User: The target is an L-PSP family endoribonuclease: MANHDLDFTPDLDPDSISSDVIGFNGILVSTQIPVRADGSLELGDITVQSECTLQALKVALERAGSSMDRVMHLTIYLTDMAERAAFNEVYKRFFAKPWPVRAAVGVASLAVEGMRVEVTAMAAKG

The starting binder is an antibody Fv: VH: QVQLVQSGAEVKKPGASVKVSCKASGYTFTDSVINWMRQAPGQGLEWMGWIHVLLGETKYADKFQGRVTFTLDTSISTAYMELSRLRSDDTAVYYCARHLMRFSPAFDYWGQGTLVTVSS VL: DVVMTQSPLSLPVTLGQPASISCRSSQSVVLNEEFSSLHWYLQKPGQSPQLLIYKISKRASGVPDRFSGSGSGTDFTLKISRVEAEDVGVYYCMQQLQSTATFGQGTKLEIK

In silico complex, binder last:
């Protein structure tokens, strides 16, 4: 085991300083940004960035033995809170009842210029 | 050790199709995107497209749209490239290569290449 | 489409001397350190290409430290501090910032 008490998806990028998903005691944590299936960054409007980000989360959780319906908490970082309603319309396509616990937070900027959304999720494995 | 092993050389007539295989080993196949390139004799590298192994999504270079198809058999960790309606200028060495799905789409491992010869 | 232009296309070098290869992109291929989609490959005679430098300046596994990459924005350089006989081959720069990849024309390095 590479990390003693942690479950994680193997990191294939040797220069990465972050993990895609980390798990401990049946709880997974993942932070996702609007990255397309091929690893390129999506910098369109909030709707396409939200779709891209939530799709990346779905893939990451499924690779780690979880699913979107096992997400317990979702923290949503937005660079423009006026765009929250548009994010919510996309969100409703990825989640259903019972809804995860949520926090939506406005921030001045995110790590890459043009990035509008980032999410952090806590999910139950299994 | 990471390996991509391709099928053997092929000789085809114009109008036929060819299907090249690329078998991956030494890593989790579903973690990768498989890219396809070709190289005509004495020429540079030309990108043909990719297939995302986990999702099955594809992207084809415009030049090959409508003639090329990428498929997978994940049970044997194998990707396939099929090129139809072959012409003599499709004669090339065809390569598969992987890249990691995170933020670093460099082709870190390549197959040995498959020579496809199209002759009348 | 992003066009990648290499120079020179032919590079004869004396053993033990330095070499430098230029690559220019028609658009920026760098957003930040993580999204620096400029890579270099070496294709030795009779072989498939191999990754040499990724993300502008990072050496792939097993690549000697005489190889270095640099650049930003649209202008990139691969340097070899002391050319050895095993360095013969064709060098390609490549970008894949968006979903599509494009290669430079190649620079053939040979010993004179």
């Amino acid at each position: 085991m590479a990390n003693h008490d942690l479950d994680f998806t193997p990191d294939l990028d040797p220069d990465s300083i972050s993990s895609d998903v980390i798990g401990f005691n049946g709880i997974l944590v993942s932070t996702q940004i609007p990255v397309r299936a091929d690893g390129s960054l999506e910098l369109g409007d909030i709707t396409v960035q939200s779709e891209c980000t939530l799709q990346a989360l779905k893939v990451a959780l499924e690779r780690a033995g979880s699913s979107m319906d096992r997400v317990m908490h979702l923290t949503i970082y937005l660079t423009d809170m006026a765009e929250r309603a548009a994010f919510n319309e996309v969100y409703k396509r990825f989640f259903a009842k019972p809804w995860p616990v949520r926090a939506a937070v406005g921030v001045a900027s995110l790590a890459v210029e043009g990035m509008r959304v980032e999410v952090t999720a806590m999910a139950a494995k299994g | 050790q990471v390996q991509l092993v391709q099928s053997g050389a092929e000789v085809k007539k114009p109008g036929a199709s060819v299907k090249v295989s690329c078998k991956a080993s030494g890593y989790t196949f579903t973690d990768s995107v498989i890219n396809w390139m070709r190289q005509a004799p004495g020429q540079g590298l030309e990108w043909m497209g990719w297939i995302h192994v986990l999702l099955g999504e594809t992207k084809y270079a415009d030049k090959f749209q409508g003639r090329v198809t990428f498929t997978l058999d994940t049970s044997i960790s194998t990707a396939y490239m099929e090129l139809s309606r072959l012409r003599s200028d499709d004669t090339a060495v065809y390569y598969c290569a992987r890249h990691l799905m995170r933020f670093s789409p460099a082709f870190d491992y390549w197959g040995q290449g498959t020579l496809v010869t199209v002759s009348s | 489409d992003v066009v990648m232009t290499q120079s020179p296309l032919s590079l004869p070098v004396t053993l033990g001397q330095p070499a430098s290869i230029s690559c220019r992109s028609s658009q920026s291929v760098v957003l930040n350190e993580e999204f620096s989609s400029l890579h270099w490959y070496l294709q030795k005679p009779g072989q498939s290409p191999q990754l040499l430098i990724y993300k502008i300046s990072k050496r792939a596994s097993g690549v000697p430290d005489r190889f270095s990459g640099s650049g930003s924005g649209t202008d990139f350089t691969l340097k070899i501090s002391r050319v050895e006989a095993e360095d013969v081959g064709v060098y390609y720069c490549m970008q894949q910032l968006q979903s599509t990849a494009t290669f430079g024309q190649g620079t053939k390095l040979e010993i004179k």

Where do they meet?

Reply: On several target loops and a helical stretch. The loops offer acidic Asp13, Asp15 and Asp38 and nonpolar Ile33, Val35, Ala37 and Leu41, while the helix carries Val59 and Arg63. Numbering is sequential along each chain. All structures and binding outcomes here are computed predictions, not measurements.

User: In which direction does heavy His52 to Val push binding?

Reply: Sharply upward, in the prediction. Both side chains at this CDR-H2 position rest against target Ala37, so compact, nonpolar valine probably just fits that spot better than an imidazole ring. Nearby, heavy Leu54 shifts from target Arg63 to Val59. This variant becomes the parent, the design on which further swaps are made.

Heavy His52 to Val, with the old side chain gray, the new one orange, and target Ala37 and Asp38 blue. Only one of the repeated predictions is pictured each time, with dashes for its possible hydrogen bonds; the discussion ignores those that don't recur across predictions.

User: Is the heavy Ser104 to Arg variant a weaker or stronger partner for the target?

==

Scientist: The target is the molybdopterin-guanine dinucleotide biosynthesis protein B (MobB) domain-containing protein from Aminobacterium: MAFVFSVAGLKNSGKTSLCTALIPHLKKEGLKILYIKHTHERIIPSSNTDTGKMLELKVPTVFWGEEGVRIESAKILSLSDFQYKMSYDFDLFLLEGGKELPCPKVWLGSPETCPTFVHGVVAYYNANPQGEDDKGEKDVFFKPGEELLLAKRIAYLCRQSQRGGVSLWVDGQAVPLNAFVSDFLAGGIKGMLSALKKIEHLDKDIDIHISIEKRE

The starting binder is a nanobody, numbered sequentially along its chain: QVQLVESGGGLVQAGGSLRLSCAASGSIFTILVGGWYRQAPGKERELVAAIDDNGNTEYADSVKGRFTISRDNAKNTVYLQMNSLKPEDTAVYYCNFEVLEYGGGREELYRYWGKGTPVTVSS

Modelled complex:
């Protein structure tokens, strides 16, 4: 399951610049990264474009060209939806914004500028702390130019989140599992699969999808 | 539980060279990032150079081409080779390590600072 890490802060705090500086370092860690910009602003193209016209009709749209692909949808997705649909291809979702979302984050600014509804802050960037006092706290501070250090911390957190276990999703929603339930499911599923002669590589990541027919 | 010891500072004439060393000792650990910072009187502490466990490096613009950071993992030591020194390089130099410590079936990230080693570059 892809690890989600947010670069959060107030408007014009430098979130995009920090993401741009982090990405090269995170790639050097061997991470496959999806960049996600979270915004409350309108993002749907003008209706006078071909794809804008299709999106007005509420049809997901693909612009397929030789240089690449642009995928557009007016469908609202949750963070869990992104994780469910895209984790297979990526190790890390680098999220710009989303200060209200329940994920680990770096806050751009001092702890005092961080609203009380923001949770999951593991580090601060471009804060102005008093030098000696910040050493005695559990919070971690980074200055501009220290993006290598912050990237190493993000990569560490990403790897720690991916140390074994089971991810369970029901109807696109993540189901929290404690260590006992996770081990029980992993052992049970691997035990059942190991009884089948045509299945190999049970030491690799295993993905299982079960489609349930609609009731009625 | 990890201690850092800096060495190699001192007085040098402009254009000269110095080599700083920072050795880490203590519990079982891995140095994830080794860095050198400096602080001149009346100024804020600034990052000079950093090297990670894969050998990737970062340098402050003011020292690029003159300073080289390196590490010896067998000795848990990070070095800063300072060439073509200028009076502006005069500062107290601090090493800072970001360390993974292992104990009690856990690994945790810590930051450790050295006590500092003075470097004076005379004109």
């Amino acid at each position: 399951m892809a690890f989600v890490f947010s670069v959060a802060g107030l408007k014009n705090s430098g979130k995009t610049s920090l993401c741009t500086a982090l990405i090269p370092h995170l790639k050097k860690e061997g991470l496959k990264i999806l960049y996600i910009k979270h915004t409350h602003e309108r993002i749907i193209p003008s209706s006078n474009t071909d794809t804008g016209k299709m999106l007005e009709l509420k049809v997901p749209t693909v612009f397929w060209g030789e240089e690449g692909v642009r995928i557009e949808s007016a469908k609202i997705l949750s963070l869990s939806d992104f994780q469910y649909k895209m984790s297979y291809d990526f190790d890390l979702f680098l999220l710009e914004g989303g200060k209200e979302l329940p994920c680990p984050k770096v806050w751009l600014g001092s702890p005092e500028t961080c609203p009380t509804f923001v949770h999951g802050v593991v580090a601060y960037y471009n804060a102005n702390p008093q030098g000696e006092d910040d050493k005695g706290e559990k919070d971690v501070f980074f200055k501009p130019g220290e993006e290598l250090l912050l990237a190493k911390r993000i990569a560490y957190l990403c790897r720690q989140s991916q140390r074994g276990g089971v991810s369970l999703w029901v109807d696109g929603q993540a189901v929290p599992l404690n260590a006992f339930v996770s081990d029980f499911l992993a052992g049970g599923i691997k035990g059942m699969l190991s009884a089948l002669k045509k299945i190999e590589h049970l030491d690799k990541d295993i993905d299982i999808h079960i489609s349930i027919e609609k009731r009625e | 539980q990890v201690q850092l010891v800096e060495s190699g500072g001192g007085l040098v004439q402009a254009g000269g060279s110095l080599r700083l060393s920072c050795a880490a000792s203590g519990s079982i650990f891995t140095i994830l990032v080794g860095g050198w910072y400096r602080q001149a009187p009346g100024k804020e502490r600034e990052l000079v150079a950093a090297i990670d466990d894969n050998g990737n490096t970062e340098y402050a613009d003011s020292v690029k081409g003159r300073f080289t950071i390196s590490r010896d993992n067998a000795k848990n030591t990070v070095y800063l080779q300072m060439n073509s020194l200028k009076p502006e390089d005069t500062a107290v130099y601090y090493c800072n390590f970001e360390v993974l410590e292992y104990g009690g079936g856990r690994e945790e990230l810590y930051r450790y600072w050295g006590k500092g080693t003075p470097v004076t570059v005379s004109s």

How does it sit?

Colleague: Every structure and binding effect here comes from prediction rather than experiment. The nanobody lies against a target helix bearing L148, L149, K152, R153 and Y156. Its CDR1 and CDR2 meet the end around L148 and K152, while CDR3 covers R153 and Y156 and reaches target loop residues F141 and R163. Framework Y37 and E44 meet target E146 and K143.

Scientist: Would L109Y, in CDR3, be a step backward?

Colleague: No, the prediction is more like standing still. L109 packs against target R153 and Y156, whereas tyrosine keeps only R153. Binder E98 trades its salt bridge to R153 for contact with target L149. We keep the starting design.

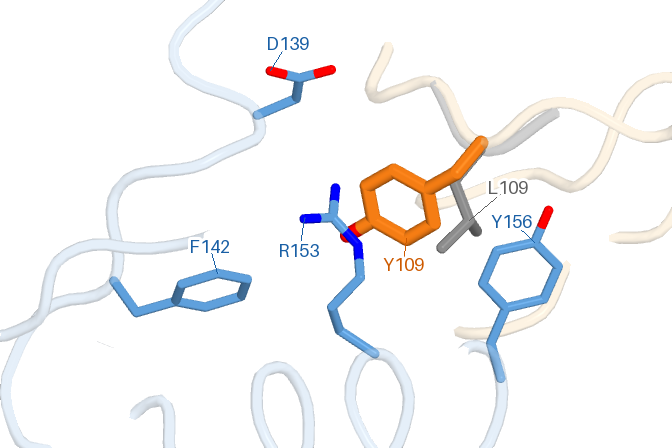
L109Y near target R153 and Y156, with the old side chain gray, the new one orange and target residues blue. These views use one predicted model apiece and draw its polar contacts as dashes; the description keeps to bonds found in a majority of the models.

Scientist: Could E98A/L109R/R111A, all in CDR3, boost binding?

**Assignment**. From the data above, copy each line where the string "does" appears.

**Response to the exercise**.
User: In which direction does heavy His52 to Val push binding?
How does it sit?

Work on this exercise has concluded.